If the ulcer develops venous edema, employ compression bandages after administering ointment. They cure edema by temporarily narrowing the affected area’s diameter. Personalized socks can replace compression bandages if the disease improves.

Tubulcus is used to treat venous open wounds and conditions that put larger wounds at risk. It works on the idea of gradual pressure application, so the pressure in the tubulcus is strongest in the area of the medial maleolus and gradually lowers to the knee, assisting the veins in returning blood to the heart. As the external tubule achieves the optimum pressure, additional tissue fluid is forced into the veins and venous valves seal better. It improves cardiac circulation and decreases leg pressure. When pressure drops, skin and tissues get more oxygen. Ulcer heals.

For venous ulcers, try these steps:

  • Using properly fitted shoes and orthopedic insoles – Inflation, poor statics, and loose ligaments increase the risk of venous foot disease.
  • Gaining weight is a documented varicose vein risk factor.
  • Avoid extended standing and sitting, elevate your legs occasionally, and avoid excessive heat (saunas, solariums, thermal pools).
  • Large loads and strenuous exercise should be avoided since they raise abdominal pressure, dilating leg veins.
  • Wearing elastic stockings, daily dressing, and ulcer cleanliness


Luigi medicinal footwear improves biomechanical and medical difficulties, stimulates blood circulation, and calms wearers.

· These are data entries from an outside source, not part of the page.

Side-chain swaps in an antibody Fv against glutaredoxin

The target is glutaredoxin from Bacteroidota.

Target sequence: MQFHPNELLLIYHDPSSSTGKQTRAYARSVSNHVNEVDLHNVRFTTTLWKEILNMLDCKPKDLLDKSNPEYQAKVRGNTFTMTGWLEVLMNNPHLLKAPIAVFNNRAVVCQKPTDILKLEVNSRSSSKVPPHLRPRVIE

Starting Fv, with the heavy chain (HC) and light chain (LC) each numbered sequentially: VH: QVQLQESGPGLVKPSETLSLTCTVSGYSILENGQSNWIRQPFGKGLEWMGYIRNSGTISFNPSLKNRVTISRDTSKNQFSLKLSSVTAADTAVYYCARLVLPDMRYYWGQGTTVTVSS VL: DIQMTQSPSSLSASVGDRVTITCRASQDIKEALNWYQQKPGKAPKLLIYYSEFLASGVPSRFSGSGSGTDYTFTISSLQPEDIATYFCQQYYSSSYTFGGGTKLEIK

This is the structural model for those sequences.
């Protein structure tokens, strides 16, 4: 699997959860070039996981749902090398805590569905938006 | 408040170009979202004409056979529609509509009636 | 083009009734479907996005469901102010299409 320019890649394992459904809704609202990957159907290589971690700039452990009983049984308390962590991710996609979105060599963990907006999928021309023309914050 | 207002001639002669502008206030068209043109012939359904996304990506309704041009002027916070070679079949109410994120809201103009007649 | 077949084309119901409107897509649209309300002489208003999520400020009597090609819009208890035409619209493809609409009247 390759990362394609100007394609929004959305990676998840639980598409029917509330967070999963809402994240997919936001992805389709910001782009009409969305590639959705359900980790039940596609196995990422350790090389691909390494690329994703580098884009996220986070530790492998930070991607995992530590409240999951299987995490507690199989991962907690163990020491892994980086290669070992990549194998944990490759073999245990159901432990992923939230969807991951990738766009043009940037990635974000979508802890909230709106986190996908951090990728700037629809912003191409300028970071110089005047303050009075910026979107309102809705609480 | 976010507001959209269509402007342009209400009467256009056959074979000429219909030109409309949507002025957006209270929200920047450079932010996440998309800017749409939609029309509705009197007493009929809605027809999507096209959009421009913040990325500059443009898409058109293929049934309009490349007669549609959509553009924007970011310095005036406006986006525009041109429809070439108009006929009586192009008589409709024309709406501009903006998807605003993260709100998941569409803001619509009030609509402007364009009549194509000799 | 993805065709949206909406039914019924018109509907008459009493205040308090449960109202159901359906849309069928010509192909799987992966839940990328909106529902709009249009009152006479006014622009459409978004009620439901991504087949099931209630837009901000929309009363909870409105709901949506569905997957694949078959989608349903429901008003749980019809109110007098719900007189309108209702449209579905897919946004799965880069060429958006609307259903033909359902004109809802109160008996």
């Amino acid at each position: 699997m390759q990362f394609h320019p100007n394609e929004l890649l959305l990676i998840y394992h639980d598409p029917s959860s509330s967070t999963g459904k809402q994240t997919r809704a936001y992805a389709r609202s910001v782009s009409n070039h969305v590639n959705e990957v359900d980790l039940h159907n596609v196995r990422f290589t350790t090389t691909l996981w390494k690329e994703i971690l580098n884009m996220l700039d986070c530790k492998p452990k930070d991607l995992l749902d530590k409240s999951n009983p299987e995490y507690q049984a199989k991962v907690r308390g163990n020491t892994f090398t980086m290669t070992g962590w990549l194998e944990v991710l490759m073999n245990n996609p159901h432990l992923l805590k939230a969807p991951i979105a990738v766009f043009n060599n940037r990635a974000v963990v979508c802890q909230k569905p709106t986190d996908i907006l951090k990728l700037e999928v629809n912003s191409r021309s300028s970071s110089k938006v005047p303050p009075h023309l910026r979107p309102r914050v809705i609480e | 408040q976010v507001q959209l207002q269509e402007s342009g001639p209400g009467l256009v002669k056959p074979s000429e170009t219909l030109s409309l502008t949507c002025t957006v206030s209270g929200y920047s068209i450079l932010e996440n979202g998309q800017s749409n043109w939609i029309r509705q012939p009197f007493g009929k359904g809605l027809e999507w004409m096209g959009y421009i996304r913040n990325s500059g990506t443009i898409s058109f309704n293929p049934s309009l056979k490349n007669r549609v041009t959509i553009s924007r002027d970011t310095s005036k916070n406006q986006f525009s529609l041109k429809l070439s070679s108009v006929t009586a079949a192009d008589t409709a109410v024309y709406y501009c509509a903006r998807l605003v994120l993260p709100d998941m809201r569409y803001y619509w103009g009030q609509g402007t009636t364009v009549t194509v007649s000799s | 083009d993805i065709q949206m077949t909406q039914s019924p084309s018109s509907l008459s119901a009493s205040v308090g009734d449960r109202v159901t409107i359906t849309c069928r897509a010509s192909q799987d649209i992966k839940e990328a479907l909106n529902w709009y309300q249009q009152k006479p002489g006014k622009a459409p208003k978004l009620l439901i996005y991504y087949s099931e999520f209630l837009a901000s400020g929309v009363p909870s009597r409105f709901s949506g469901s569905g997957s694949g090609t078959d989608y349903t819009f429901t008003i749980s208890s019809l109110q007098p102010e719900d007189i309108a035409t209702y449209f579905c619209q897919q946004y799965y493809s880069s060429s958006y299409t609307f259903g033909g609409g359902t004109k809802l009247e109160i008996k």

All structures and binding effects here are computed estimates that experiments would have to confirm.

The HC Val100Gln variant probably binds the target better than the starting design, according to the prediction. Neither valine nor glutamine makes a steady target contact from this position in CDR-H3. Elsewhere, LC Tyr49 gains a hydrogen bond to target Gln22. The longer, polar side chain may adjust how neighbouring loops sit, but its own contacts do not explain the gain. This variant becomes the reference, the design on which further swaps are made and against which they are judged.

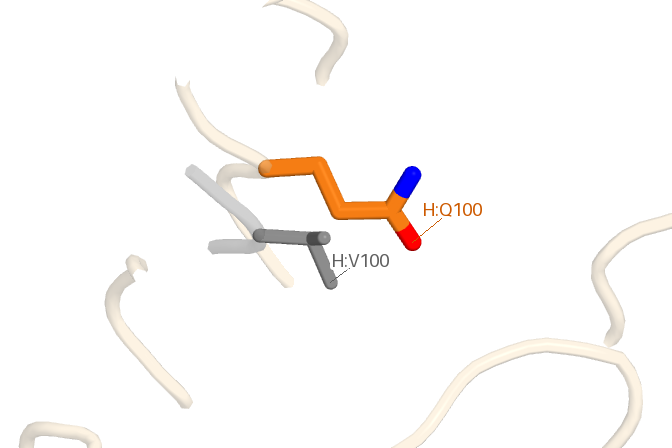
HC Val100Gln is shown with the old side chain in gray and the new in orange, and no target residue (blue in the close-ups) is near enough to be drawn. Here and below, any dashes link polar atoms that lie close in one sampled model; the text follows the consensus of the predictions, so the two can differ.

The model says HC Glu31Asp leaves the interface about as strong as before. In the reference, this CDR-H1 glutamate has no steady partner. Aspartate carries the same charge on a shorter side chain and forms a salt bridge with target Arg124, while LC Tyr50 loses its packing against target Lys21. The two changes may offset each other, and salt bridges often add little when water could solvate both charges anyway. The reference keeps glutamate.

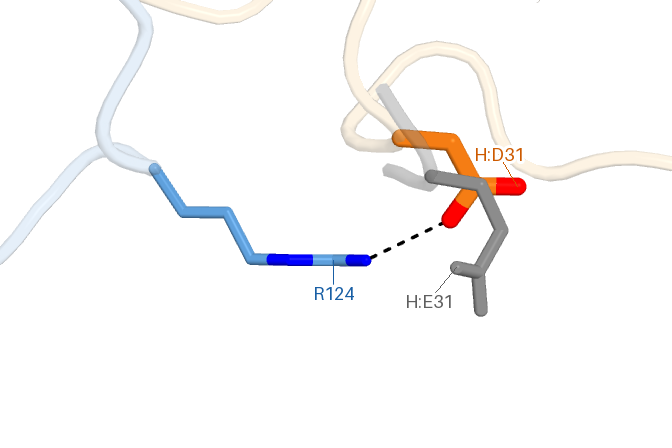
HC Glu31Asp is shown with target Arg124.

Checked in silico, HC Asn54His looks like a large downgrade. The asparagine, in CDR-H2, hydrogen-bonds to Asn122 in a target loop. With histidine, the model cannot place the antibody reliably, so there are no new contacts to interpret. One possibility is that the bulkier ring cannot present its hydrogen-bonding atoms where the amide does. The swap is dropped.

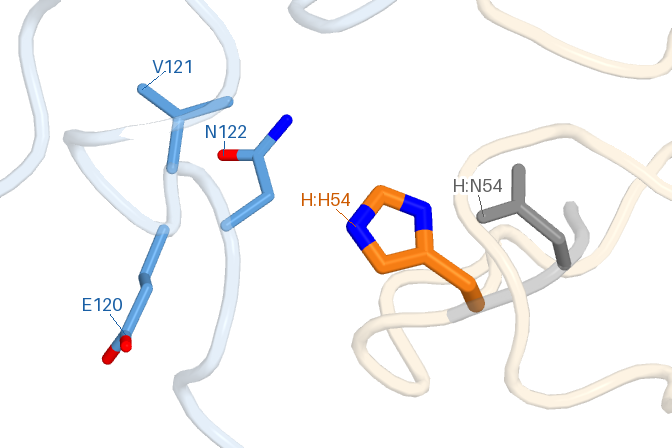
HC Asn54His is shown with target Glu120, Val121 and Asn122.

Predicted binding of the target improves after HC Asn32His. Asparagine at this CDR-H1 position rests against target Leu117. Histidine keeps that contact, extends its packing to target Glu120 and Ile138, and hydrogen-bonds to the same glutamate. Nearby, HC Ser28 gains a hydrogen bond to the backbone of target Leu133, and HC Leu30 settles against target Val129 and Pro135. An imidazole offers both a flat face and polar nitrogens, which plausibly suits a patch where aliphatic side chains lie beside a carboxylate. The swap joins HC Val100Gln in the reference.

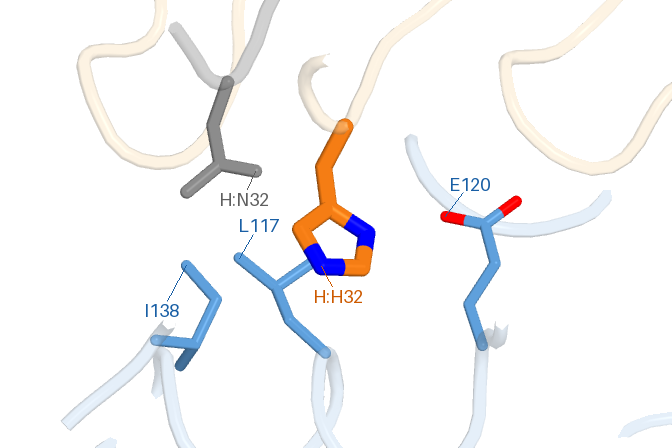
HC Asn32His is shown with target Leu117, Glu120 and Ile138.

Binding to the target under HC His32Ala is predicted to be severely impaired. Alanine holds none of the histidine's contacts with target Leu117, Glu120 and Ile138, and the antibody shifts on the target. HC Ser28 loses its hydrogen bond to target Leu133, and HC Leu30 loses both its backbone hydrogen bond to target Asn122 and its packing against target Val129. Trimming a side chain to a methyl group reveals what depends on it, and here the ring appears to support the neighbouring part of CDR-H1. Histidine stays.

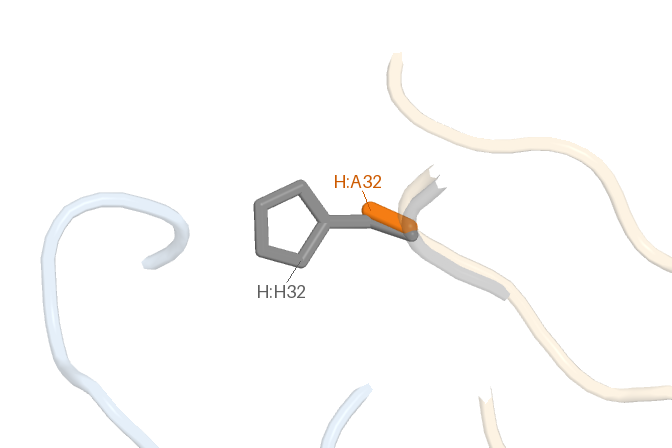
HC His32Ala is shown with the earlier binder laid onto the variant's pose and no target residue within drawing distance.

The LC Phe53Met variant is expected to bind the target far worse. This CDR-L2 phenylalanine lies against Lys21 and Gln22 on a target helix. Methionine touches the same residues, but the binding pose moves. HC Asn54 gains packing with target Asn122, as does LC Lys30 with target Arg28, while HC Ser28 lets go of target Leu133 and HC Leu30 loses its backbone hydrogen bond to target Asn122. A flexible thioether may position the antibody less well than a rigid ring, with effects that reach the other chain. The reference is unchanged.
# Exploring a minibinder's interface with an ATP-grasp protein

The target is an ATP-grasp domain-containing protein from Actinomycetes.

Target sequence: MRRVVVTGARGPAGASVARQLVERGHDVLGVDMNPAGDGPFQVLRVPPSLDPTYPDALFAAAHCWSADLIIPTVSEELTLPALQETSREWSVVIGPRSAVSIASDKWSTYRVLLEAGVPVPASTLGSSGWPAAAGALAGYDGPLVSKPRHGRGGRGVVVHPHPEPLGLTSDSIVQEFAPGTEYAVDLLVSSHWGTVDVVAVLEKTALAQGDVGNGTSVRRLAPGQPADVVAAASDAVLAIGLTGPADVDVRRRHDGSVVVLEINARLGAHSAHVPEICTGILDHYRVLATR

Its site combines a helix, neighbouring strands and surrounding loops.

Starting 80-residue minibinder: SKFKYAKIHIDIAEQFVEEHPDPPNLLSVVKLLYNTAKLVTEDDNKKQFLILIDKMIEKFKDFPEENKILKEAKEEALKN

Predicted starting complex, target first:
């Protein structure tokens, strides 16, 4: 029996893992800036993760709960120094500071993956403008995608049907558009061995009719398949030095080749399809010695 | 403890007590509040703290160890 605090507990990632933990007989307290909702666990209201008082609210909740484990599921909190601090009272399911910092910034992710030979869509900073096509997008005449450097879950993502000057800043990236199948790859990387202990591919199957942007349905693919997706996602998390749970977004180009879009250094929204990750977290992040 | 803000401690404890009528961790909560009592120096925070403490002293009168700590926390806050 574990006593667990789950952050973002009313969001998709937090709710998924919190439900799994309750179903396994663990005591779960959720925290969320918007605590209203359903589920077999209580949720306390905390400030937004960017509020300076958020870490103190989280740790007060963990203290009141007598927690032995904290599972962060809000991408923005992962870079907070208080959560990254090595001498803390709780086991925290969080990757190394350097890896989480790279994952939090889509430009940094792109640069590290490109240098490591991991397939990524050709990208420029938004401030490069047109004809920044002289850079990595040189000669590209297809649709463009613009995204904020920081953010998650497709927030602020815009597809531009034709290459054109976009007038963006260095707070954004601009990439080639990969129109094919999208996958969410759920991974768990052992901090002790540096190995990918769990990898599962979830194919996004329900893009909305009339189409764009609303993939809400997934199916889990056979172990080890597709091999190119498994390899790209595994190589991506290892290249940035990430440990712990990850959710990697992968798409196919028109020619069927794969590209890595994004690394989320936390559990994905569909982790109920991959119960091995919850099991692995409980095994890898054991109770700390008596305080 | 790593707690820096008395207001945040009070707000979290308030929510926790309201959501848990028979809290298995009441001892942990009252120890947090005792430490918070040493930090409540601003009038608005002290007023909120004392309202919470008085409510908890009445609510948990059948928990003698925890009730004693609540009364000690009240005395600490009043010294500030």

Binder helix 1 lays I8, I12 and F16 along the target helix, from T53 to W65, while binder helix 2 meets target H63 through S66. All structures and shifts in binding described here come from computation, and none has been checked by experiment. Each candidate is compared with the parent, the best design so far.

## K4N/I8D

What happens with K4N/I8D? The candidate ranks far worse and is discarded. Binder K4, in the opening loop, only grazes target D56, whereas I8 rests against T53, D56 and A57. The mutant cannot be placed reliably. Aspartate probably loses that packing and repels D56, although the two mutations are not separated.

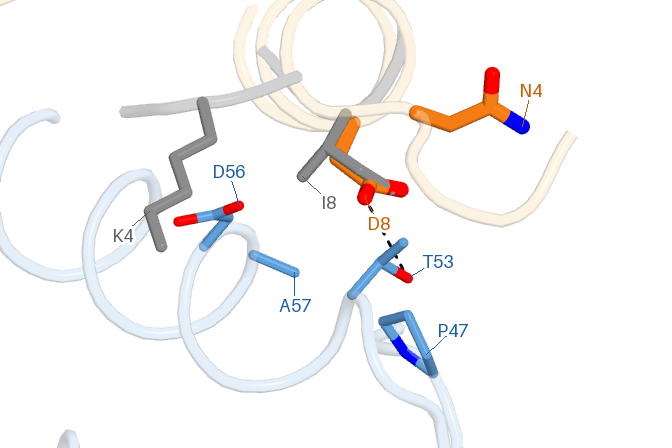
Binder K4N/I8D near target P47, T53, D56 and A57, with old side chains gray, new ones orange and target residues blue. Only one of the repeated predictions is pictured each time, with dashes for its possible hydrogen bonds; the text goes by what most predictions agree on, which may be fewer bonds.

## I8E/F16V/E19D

According to foot experts, anyone with joint, bone, and spine circulation issues, as well as varicose veins, should utilize Dr. Luigi products.


Prevention is easier than treatment. For prevention, it’s recommended to monitor veins, use circulation-improving gels and ointments regularly, avoid extended standing or sitting, and exercise regularly to promote circulation and stimulate the lower extremities.